On an Outer Hebridean island, two postal workers struggle with an epic task: to sort the world's lost mail. When an unexpected package arrives, their private universe is torn open, revealing a double bass player, a Russian beauty, an abandoned baby, and a love story that might never find its ending. Through a 'professional' relationship so close that its complex undertones are never questioned, Paramour examines our need for stories, and how we use words both to communicate and to hide our real meanings.
Paramour was developed by Cassie Werber, Gilbert Taylor and designer Sophie Neil, through scratch nights and performances at the ROAR festival, The Blue Elephant Theatre, Camden People's Theatre Sprint Festival, the Pulse Festival and ultimately the Pleasance, Edinburgh. Along the way, the team worked with experienced directors Mike Alfreds, Jonathan Salisbury and Andrea Brooks.

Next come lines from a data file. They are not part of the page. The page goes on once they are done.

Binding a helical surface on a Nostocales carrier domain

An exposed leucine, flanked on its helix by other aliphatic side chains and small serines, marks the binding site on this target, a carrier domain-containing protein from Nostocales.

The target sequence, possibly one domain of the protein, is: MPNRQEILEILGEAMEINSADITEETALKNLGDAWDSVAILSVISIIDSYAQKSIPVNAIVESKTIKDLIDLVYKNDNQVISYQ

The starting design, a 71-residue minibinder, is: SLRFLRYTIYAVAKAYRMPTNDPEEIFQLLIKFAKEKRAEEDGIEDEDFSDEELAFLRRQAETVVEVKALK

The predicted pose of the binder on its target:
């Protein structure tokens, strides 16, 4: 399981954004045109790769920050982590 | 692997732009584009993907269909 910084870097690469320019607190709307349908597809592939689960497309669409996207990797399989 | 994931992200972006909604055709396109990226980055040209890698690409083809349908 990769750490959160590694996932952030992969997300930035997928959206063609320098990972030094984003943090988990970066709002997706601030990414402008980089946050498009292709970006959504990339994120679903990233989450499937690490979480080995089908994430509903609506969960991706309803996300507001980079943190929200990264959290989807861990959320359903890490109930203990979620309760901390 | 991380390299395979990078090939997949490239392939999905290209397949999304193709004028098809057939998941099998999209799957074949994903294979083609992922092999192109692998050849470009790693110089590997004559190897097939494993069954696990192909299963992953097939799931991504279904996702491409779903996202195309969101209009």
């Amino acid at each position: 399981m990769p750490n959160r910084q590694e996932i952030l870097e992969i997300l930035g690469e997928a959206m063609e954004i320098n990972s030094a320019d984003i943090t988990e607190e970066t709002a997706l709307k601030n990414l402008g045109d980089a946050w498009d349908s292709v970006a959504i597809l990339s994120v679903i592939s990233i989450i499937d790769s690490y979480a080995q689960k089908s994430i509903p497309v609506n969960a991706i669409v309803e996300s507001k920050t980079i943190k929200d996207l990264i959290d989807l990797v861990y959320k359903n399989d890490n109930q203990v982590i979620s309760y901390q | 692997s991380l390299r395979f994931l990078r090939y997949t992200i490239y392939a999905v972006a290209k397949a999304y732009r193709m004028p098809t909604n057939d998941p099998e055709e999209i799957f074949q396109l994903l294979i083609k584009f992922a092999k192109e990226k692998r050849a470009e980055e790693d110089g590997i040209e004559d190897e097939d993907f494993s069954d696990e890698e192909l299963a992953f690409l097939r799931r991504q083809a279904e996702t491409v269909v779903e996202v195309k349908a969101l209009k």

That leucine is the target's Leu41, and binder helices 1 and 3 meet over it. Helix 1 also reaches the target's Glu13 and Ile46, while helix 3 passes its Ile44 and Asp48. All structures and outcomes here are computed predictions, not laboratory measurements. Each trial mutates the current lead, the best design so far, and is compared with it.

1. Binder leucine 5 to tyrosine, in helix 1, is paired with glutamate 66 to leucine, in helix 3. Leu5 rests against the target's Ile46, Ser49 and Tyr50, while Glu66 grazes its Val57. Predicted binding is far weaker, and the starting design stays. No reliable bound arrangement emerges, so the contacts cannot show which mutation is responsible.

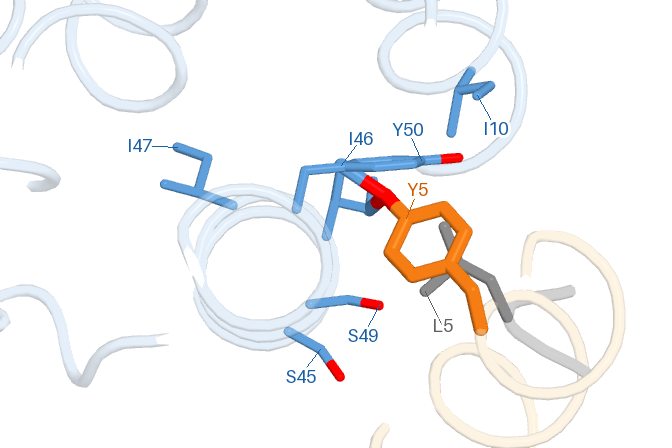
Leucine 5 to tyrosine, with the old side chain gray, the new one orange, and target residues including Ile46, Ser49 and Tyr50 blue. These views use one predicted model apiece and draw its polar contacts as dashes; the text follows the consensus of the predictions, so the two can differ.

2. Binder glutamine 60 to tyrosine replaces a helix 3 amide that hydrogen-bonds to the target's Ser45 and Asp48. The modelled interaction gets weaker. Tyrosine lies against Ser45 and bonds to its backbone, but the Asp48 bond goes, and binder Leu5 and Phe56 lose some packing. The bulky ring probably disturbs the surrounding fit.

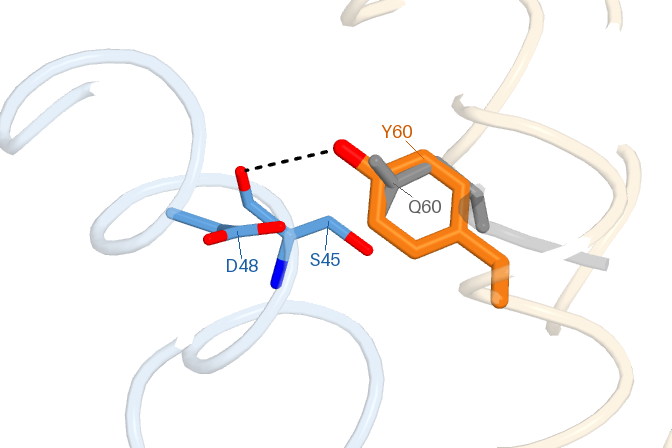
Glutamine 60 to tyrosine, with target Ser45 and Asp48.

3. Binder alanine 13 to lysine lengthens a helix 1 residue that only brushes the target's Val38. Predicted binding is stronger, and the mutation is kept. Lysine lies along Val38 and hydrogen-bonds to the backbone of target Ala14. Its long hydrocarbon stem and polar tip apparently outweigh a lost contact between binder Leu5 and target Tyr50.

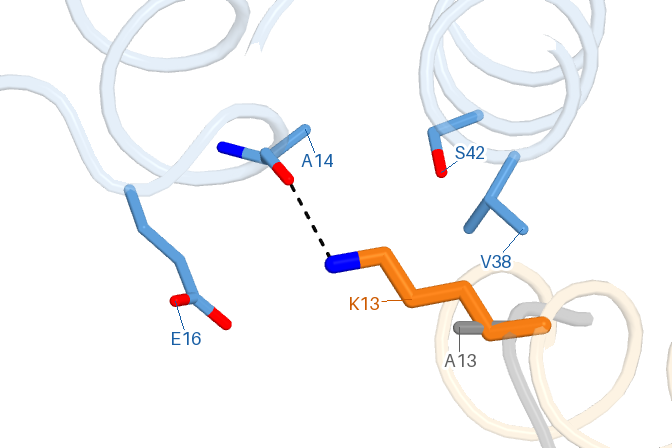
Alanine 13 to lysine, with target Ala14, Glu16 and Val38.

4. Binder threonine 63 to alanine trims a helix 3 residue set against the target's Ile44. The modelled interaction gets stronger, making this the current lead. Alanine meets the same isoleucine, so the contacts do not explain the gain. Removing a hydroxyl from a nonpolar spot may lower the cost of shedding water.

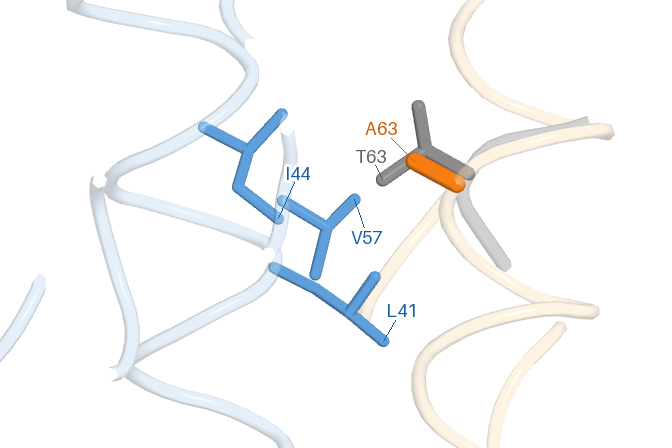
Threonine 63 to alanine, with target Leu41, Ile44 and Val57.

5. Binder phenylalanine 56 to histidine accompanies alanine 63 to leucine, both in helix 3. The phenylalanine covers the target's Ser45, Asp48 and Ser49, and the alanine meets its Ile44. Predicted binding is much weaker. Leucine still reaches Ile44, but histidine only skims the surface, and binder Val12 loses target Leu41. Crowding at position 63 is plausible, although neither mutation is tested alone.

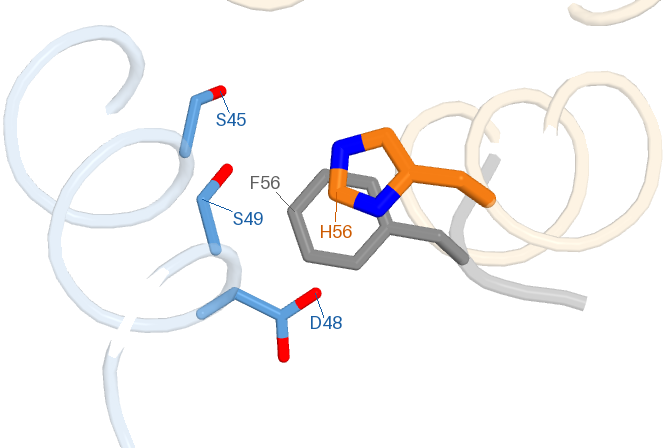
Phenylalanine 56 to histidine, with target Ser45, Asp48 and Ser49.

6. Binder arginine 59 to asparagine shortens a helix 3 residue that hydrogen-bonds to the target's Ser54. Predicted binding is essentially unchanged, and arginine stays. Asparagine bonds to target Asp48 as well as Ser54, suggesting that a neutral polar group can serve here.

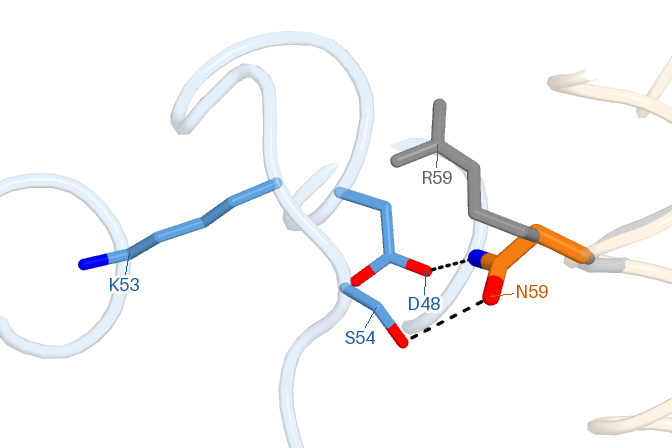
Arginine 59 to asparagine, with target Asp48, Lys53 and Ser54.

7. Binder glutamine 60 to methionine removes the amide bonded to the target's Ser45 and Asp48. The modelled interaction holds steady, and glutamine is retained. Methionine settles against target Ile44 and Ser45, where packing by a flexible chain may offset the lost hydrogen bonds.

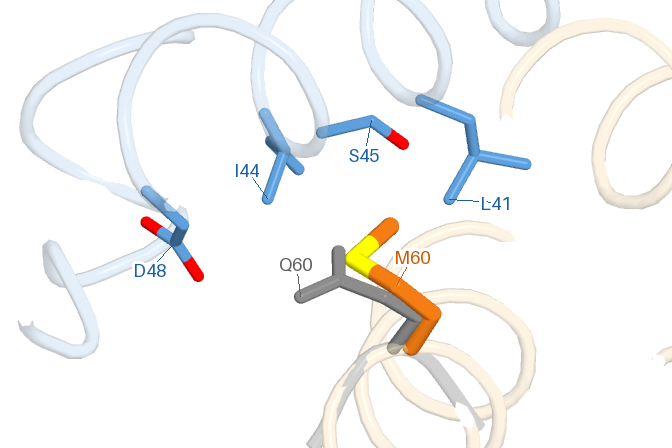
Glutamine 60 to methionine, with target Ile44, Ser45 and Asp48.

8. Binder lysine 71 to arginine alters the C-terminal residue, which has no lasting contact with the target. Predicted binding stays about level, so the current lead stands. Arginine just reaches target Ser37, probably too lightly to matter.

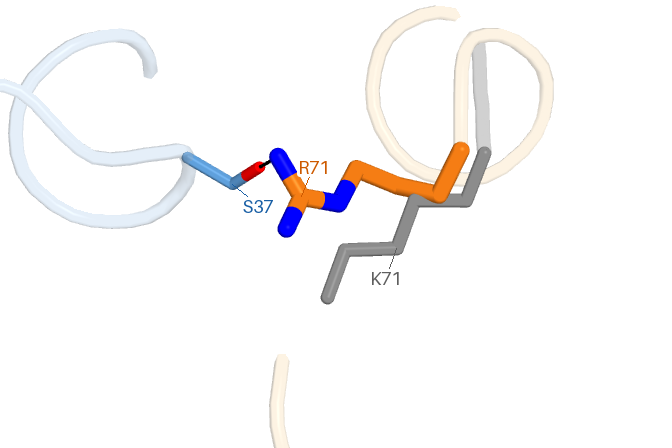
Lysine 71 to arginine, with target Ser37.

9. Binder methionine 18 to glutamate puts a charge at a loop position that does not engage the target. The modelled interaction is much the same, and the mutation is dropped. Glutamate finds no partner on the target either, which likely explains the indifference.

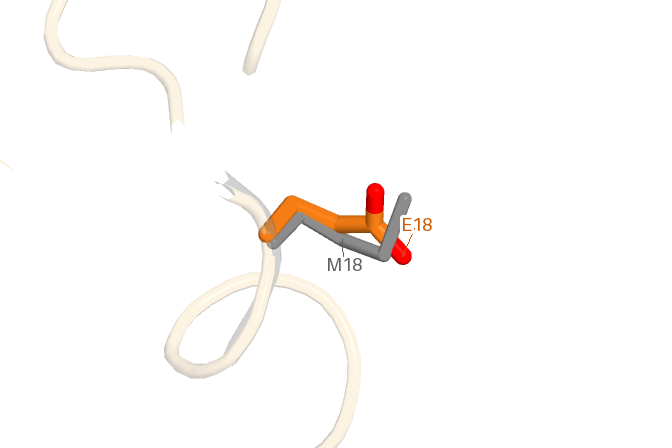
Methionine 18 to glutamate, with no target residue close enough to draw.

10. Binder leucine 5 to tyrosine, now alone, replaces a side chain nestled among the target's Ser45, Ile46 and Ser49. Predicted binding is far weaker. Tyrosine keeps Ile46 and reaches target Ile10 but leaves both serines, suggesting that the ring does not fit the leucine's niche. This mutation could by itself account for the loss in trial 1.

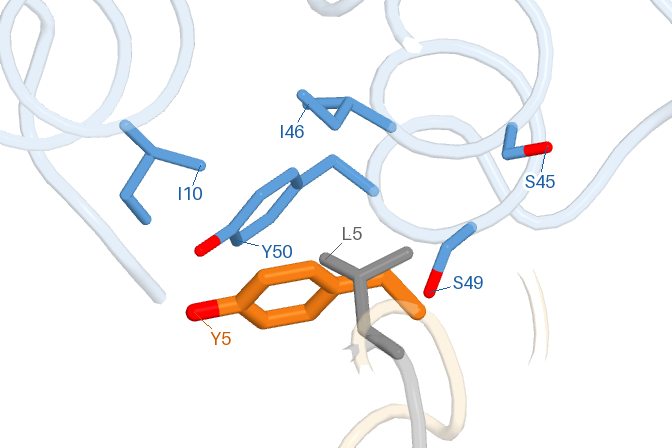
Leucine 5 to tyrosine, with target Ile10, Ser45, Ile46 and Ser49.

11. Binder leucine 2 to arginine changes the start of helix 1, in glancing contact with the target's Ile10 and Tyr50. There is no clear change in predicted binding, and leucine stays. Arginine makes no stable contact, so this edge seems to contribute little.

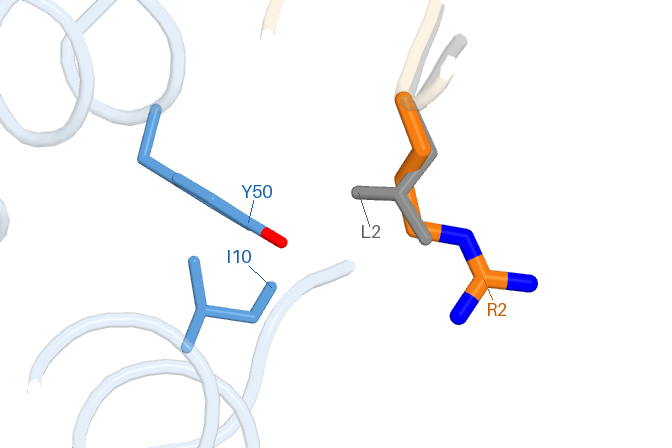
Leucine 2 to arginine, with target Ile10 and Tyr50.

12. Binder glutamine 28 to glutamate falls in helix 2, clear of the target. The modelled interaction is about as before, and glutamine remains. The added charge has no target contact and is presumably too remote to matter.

Originally created with no budget whatsoever, Paramour eventually received a Research and Development grant from Arts Council, England. It toured to eastern England, and received acclaim from audiences and critics. A simple aesthetic - the entire set was constructed from lost letters - meant that the show was portable and metamorphic.
The show was inspired by our interest in stories, which we began to explore through writing letters to each other. We incorporated stories from Chekhov, from Chaucer, from the local paper. We found lost letters, old notes, faded photos. We collected objects. The music of Polish folk band Kroke provided us with inspiration, and featured in the performance.